[Data items]
• • •
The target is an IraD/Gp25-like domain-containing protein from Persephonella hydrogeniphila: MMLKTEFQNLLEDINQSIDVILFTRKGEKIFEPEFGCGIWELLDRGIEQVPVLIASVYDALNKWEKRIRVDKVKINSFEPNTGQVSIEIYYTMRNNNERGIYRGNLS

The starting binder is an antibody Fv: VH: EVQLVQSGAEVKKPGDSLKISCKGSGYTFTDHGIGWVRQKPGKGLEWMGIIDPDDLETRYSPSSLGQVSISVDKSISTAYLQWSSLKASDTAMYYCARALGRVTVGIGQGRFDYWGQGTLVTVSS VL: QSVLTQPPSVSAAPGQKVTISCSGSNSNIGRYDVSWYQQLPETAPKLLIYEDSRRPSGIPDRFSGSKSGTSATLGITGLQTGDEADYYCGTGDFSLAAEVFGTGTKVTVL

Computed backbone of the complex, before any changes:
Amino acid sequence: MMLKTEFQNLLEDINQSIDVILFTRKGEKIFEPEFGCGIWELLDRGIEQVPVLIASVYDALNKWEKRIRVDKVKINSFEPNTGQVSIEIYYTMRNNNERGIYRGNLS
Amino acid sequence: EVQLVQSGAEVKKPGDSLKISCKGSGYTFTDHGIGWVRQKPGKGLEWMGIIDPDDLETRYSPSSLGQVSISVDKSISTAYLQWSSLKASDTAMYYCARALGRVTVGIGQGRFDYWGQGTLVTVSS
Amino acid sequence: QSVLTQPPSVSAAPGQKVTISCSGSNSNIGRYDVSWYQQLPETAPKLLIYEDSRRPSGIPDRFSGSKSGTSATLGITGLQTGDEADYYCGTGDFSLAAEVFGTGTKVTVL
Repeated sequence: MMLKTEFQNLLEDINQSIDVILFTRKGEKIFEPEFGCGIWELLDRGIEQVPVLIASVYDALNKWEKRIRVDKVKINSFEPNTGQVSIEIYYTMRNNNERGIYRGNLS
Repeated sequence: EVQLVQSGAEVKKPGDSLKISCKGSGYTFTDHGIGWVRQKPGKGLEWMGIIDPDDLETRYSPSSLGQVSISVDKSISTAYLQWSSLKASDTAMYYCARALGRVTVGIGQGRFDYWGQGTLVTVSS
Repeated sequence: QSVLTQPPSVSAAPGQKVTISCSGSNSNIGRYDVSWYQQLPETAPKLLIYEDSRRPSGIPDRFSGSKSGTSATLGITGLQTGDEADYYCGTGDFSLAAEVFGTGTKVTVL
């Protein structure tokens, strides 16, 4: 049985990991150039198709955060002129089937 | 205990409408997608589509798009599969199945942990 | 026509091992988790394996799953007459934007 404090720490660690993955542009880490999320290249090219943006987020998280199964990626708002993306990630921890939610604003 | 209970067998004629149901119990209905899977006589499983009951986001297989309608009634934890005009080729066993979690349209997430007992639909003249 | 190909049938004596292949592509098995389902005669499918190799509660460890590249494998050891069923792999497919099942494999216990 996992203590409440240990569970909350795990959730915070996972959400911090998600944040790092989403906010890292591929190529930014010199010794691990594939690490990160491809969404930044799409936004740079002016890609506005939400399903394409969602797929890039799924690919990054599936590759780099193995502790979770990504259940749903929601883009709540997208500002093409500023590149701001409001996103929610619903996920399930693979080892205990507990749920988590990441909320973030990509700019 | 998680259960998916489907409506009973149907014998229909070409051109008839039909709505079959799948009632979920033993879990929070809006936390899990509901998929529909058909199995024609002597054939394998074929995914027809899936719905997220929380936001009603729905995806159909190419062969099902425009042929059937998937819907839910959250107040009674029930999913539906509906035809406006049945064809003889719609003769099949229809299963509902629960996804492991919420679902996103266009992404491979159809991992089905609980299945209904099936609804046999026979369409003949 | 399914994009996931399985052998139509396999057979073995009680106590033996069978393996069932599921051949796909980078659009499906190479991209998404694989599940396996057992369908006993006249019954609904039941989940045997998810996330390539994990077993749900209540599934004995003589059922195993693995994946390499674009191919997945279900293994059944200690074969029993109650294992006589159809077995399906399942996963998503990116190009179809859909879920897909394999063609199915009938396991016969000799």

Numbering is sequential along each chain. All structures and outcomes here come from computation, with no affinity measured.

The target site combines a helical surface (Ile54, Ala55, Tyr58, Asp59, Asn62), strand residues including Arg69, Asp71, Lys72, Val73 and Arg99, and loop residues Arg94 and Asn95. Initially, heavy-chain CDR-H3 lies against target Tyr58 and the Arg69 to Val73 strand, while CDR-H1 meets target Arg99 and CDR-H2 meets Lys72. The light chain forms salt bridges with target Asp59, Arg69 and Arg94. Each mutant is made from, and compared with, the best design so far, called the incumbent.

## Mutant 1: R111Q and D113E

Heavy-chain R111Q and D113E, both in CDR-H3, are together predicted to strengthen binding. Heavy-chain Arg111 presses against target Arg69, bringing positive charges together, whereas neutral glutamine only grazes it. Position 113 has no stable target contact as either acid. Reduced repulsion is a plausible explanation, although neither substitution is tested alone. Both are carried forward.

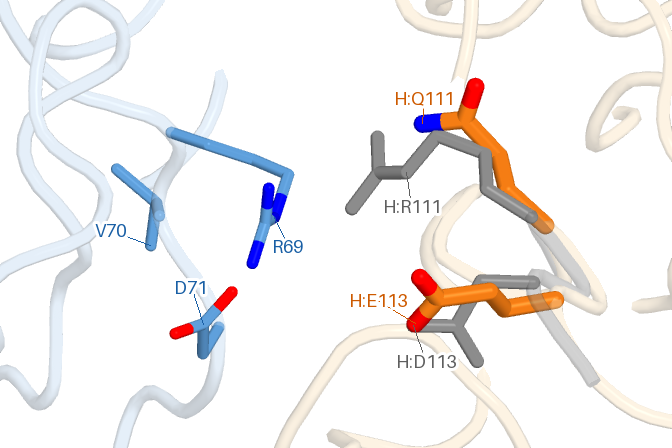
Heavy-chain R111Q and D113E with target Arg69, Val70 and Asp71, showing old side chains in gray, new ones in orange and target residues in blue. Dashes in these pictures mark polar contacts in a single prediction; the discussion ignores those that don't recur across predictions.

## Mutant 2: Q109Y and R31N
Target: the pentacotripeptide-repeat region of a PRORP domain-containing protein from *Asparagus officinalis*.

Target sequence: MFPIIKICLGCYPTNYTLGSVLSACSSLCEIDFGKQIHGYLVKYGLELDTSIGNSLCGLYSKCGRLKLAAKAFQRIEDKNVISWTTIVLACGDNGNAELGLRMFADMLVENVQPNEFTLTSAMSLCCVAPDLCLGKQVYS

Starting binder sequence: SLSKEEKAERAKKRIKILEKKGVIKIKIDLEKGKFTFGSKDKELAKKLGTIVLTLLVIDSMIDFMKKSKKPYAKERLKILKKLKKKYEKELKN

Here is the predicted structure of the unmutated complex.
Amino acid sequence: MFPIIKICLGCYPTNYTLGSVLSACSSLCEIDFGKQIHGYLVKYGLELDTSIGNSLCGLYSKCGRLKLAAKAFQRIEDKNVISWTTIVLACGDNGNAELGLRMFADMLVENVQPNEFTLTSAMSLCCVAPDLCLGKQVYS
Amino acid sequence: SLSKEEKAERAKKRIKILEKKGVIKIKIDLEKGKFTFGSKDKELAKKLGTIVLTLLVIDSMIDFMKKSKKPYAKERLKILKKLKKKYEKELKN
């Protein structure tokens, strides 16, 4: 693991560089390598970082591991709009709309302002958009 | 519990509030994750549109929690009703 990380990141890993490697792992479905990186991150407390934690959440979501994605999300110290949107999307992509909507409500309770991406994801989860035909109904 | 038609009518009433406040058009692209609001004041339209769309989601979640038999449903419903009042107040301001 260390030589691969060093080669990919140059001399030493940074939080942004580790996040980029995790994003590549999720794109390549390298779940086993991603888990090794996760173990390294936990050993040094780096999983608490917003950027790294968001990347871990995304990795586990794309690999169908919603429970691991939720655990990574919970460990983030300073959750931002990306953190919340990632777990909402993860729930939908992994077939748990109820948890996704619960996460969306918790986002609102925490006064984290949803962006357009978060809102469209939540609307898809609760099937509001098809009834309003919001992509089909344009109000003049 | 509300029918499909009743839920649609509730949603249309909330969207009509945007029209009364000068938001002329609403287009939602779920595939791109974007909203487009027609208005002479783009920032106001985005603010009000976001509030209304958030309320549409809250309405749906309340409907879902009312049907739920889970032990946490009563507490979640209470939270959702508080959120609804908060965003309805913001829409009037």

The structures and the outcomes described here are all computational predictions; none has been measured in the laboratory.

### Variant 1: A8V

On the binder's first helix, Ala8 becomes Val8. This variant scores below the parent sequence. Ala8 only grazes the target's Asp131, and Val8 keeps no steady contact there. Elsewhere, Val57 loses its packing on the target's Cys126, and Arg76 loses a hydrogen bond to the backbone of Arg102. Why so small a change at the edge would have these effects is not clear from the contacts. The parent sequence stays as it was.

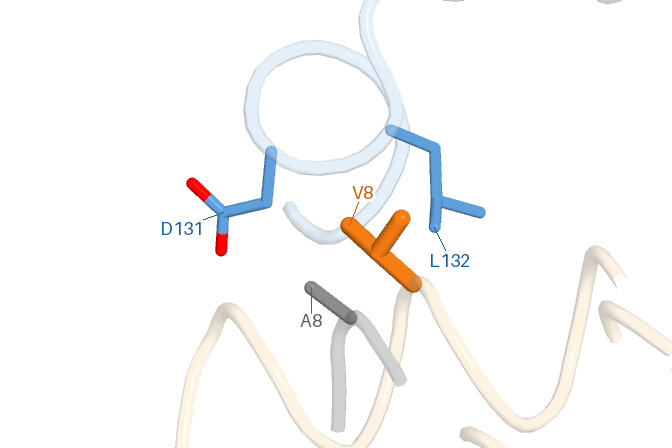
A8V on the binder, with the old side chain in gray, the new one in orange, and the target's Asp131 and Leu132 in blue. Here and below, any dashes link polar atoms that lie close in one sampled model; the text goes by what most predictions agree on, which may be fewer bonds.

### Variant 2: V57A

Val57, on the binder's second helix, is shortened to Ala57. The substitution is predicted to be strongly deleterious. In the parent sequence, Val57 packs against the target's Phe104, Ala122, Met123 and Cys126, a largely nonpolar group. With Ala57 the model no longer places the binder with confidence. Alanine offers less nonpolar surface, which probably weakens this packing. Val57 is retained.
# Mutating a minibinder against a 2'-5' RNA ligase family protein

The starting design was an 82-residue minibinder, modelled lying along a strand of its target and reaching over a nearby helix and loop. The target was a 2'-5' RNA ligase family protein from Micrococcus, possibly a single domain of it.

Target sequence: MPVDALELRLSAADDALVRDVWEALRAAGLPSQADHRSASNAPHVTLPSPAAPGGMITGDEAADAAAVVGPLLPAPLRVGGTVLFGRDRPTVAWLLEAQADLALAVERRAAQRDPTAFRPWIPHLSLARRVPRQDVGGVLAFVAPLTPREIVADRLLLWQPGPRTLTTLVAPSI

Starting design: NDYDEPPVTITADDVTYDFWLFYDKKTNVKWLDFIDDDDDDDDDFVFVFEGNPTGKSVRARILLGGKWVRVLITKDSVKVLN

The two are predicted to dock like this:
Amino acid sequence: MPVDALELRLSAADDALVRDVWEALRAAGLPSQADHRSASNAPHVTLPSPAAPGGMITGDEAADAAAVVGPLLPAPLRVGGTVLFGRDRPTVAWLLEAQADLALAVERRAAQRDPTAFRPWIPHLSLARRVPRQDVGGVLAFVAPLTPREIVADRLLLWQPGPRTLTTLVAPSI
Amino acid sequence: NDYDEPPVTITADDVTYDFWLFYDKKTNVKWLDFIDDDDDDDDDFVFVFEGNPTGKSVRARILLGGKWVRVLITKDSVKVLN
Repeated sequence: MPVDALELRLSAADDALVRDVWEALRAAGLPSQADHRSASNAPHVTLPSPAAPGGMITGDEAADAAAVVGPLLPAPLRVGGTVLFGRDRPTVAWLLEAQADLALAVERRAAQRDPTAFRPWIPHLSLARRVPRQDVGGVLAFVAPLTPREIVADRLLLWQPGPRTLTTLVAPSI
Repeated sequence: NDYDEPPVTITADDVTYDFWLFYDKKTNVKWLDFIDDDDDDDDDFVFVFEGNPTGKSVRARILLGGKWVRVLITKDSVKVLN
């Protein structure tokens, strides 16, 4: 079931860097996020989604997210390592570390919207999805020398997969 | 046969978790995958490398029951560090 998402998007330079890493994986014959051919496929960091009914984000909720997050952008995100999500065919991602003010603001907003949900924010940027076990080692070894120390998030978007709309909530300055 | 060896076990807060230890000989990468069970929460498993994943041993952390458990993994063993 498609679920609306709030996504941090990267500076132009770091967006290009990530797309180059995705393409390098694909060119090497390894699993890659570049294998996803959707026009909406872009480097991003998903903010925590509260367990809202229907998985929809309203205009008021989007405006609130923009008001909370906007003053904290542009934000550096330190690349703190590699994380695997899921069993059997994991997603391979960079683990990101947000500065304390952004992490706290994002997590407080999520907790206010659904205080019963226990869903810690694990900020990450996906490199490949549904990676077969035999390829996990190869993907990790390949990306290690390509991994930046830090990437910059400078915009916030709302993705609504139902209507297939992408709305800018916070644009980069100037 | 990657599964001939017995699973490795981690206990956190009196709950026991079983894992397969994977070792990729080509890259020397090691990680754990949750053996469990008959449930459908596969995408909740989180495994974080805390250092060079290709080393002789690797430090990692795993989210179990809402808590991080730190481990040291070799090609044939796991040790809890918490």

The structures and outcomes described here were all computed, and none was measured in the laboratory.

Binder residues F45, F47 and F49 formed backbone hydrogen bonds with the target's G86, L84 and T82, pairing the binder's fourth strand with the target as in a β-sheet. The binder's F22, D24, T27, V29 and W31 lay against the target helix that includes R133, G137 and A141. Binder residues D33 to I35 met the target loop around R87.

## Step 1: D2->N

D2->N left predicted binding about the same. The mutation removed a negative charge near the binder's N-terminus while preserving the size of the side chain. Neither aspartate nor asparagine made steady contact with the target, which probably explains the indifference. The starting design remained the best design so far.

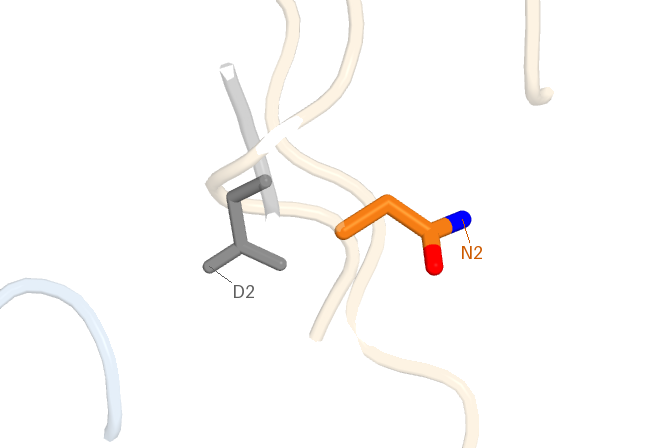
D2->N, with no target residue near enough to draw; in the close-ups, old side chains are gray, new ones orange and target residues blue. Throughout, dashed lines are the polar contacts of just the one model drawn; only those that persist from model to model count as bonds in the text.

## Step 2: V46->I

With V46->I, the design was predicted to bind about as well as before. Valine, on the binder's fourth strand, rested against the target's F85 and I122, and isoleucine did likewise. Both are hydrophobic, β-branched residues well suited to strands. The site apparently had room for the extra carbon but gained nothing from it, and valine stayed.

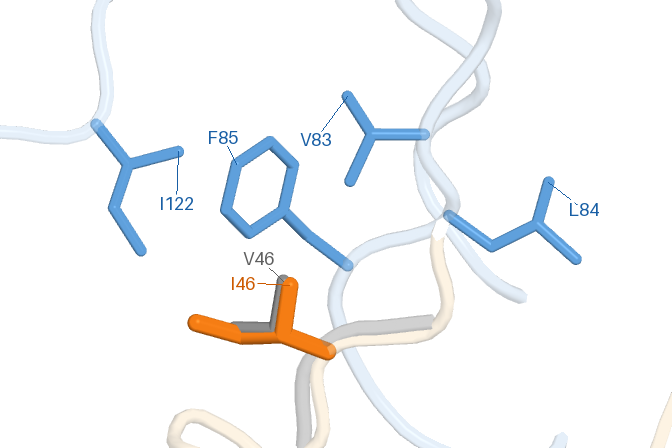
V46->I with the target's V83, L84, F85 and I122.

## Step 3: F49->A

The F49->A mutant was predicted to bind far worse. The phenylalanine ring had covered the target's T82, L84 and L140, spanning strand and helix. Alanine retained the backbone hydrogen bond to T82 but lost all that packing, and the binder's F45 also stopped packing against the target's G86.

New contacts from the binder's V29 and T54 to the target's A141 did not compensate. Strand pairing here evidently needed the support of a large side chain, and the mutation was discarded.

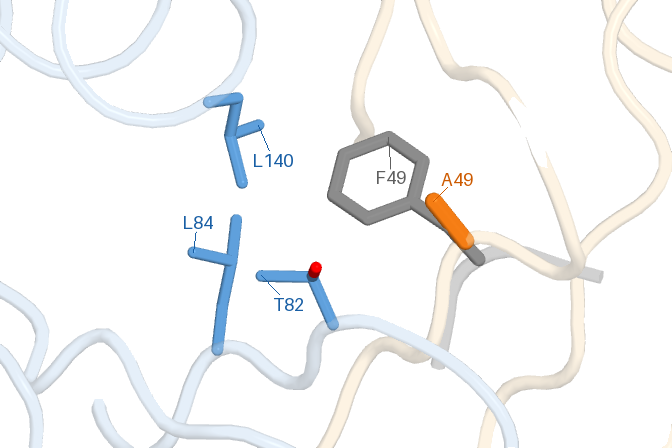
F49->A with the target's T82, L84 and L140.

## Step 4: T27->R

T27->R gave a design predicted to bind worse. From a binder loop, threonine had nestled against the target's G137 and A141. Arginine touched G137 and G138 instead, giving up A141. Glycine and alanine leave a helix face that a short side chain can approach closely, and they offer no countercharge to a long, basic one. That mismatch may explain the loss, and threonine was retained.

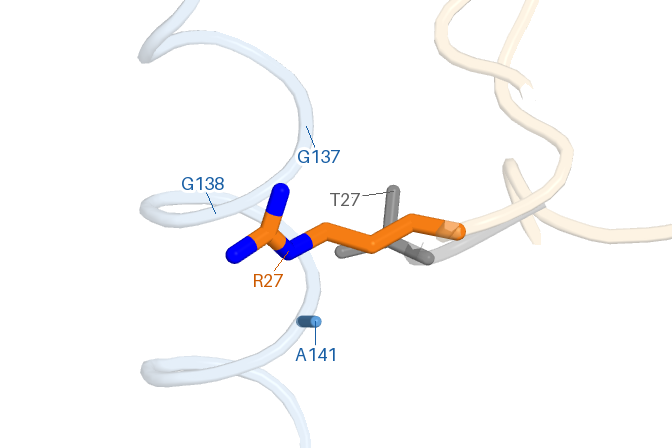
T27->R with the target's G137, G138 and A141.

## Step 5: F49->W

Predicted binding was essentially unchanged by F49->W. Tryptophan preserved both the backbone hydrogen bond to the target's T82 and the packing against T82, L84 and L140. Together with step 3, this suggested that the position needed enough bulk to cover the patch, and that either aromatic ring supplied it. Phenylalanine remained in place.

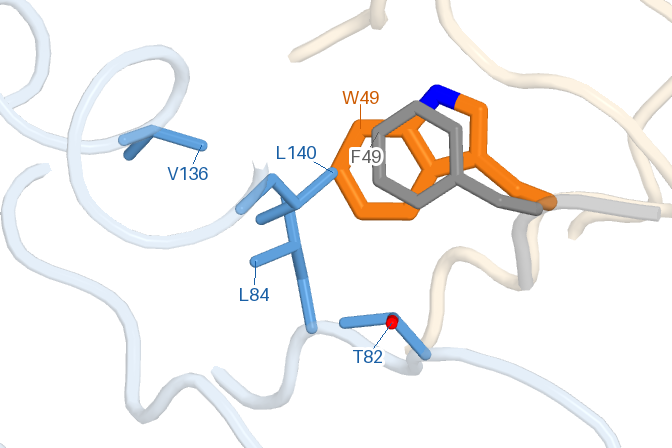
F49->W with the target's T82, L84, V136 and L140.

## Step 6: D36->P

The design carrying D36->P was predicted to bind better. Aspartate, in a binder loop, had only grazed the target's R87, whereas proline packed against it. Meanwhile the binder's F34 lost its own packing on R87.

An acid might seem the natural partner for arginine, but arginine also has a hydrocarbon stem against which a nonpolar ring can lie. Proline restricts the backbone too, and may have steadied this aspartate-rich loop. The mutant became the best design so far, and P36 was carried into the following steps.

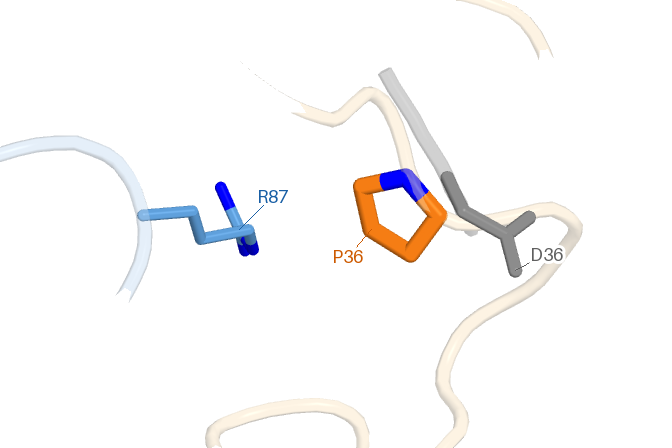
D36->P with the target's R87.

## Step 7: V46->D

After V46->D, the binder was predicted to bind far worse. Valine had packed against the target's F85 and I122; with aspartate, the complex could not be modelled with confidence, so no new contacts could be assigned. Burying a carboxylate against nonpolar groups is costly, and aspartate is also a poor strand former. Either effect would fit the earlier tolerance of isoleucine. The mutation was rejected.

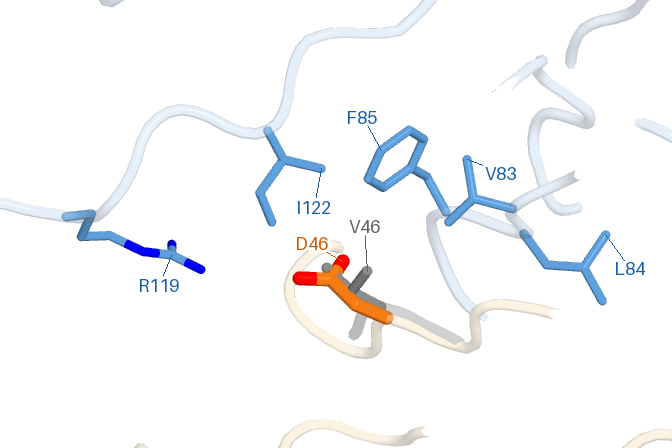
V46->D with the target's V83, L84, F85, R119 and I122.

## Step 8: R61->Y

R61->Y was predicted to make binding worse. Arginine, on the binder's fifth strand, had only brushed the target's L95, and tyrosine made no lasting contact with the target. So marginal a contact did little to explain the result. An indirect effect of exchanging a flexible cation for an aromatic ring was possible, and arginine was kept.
• • •
# Task
Which lines above run from the one containing "The structures and the" down to the one containing "### Variant 1: A8V"? Repeat exactly those, both ends included, and nothing else.

# Result for this task
The structures and the outcomes described here are all computational predictions; none has been measured in the laboratory.

### Variant 1: A8V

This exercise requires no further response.